* [AIM OF THE EXERCISE] Pull every line holding the word "check" out of the data and copy it.

* [GIVEN RECORDS]
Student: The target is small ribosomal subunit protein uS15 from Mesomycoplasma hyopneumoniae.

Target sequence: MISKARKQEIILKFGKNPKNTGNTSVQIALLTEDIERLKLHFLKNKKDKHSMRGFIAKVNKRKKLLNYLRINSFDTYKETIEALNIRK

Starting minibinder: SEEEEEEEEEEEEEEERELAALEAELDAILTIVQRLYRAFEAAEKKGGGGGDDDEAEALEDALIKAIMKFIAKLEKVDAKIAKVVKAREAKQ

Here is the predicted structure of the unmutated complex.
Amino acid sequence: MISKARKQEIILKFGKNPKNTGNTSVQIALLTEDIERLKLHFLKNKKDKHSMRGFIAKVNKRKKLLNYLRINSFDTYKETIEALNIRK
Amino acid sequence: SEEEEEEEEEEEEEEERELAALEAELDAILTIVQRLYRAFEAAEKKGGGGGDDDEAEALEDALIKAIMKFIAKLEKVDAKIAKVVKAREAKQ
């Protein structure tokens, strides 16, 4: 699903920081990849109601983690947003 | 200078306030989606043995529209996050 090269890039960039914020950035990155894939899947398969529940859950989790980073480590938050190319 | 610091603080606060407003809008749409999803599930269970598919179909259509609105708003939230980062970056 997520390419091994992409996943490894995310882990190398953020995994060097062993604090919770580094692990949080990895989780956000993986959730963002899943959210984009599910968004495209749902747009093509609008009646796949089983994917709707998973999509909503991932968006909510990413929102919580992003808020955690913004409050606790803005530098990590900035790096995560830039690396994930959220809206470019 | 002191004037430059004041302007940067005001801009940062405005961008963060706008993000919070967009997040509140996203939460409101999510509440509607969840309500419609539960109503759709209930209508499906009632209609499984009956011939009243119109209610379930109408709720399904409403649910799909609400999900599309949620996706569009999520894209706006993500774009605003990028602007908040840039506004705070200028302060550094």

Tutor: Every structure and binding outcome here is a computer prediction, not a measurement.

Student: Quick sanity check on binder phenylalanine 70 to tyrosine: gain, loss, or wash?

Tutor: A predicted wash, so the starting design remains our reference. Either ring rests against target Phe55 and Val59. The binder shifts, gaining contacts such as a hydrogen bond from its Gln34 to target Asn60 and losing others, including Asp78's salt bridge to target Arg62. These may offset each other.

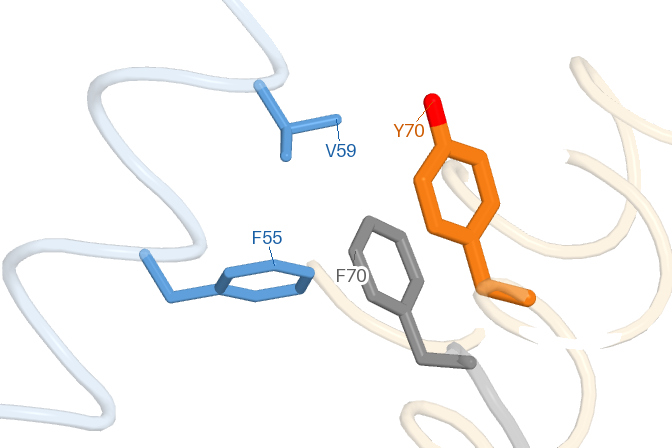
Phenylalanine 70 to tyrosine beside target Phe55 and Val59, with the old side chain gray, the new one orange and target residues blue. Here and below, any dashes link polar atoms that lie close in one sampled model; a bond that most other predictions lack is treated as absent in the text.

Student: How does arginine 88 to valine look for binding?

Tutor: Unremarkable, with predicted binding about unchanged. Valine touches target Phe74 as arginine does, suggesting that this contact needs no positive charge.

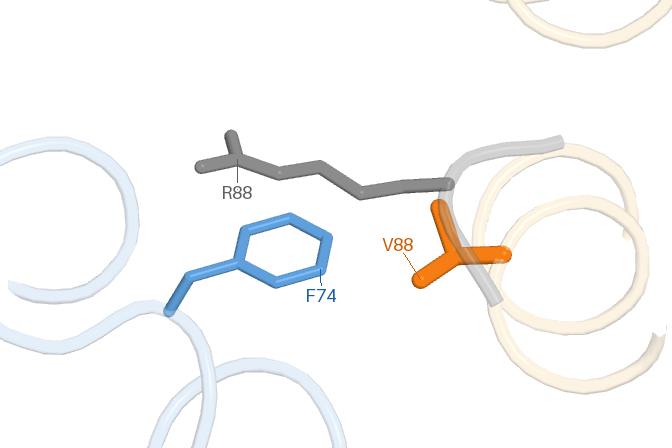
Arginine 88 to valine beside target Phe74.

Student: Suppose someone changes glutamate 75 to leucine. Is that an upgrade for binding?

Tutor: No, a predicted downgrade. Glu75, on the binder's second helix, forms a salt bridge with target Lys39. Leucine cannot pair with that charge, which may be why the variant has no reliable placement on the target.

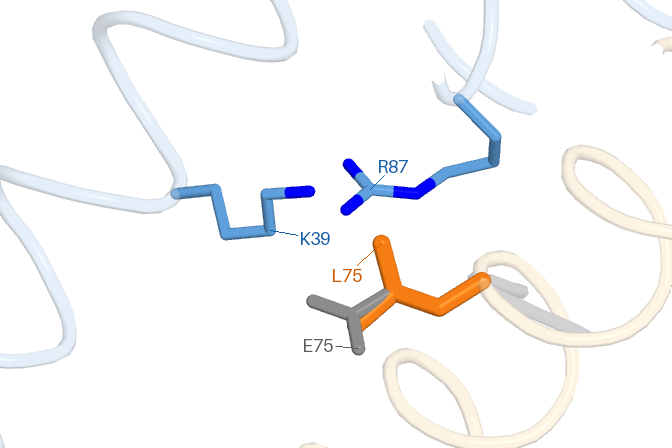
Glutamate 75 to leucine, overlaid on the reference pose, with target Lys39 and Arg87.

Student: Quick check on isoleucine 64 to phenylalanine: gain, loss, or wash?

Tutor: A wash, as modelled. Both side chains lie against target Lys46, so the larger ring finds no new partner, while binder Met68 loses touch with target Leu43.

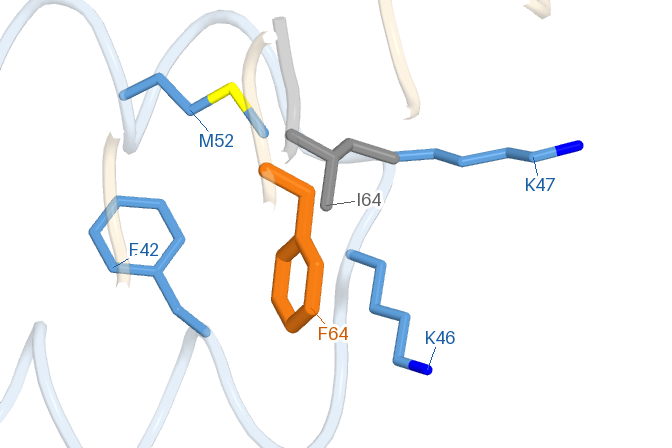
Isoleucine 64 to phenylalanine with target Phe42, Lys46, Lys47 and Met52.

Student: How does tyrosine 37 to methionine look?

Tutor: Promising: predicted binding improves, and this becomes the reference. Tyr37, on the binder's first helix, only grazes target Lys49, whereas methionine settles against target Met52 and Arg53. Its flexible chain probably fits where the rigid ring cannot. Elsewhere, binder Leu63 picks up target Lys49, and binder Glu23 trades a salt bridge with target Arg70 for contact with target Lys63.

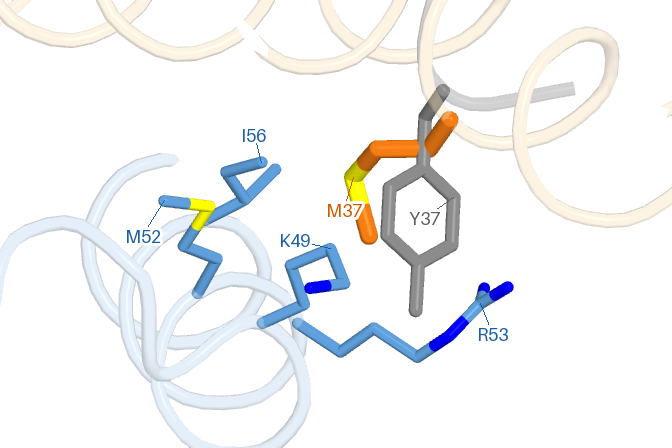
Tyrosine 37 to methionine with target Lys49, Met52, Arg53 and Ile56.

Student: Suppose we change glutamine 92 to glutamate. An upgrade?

* [FINISHED EXERCISE]
Student: Quick sanity check on binder phenylalanine 70 to tyrosine: gain, loss, or wash?
Student: Quick check on isoleucine 64 to phenylalanine: gain, loss, or wash?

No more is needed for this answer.